温年也抓起小包,指尖悄悄摸进包里,握住那枚带着冰冷金属触感的玩具,指尖微微收紧。
不远处,保罗望着一步步走近的高大男人,指节攥得发白,心底疯狂翻涌着一脚油门狠狠撞上去的冲动。
“咚咚。”
锈铁钉屈指,不轻不重地敲了敲车窗。
那声响不大,却像敲在保罗的太阳穴上,震得他脑子一麻。
“一直跟着我们,有事?”
锈铁钉开口,语气平静,却带着一股不容置疑的冷硬。
四目相对的瞬间,保罗心头猛地一虚。
对方那双眼睛太沉、太暗,像深不见底的寒潭,看得他浑身发僵。
他忽然开始后悔。
就算追上来又能怎样?没有证据,没有证人,全凭自己一段说不清的直觉。一时头脑发热,此刻反倒把自己架在了火上。
“没、没事……”
“抱歉抱歉,是误会,我们认错人了。”
尼克见保罗僵在原地半天说不出话,连忙摇下车窗,对着眼前这个接近两米、一看就不好惹的男人连连赔笑,“我们这就掉头离开,不打扰你们。”

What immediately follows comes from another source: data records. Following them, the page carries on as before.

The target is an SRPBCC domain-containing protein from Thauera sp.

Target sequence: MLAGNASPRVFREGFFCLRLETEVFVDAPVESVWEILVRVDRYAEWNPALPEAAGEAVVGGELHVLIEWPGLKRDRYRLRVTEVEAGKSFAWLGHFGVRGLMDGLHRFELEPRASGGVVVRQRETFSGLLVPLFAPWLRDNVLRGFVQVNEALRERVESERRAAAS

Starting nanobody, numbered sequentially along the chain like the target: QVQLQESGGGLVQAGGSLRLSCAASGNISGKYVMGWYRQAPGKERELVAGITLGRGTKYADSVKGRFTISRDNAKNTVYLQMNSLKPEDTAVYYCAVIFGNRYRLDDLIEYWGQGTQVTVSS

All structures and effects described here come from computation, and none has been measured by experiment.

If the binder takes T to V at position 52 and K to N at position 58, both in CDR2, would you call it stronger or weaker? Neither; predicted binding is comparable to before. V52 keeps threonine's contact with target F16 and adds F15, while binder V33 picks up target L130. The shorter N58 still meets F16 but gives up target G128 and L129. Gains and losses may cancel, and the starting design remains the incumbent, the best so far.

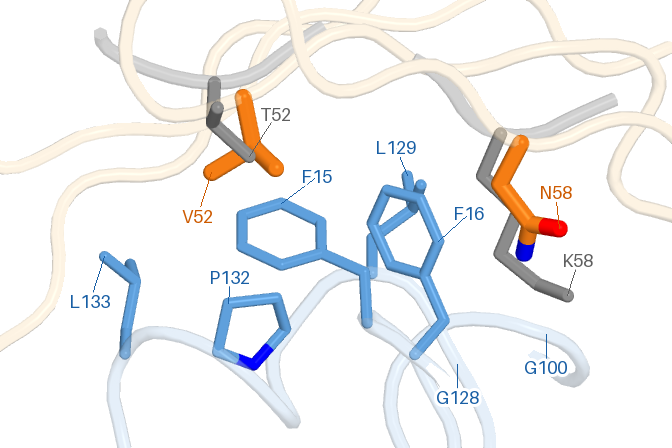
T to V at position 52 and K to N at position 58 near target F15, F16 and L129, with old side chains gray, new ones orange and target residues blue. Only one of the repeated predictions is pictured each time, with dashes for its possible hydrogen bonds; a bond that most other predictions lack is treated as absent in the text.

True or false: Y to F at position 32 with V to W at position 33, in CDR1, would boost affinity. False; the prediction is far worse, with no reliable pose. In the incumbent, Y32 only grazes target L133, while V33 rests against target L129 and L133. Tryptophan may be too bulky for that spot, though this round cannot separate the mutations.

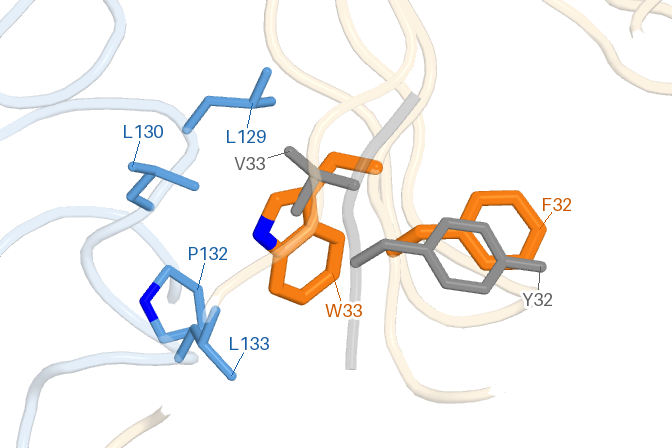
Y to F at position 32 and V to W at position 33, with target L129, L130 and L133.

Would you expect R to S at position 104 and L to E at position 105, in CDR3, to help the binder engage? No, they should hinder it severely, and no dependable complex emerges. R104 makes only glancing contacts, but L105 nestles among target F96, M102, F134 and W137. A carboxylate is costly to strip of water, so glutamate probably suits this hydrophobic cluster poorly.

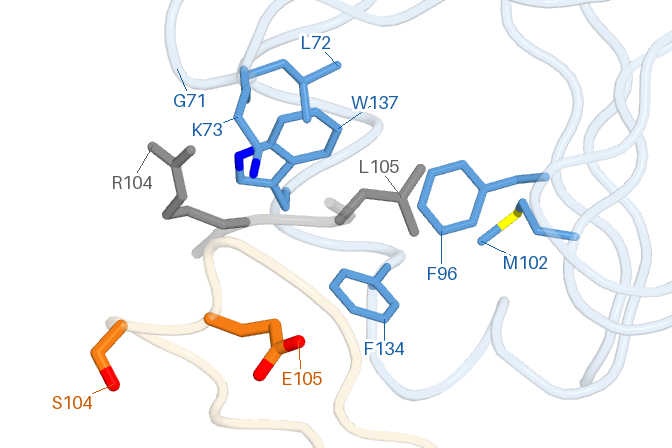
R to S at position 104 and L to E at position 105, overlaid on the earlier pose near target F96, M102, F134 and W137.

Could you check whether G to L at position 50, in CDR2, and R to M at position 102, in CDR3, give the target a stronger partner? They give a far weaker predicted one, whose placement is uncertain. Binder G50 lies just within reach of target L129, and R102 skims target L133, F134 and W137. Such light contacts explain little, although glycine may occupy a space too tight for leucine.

他偷偷打量,这人轮廓硬朗,气质冷冽,可怎么看,也不像传闻中那般凶神恶煞的杀人狂。
就在气氛僵持到快要绷断时,远处忽然传来由远及近的警笛声。
“呜——呜——”
尖锐的鸣响划破深夜的寂静,像一记重锤狠狠砸在保罗紧绷的神经上,让他的心忽上忽下,跳得混乱不堪。
警车很快驶至,稳稳停在一旁。
一名金发中年警官率先推门下了车,眉眼间带着几分干练,保罗看着只觉得眼熟。
下一秒,他猛地反应过来。
是那个在旅馆见过的警察,爱金斯!
救星来了!
保罗心头一振,立刻推开车门,想上前说明情况。
“叔叔!”
一声清甜柔软的呼唤,先一步从皮卡旁响起。
爱金斯一看清从副驾下来的少女,脸上立刻化开熟稔温和的笑意,上前自然地轻轻抱了抱她:“你怎么跑这儿来了?出来玩。”
“小甜心,又漂亮了。”
语气是纯粹的长辈宠溺,温年是他老友的侄女,在他眼里和亲侄女没两样。
“这里怎么回事?”爱金斯收了笑,看向两边对峙的车辆。
“我和未婚夫去镇上买东西,这辆车从刚才起就一直跟着我们。”温年语气平静,简单把事情经过说清。
爱金斯微微颔首,转身走到保罗车旁,目光淡淡扫过三人:“是这样吗?”
他对这几个年轻人有点印象,却也仅限于有点印象,毕竟不是什么紧要的人,
“抱歉,警官,真的是误会,我们认错人了。”
尼克急得不停给保罗使眼色,生怕他再乱说话惹祸上身,“我们马上就走。”
保罗喉结狠狠滚动了一下,满心都是不甘与憋屈。
他不信这是巧合,不信那男人毫无问题,更不甘心就这样一无所获地离开。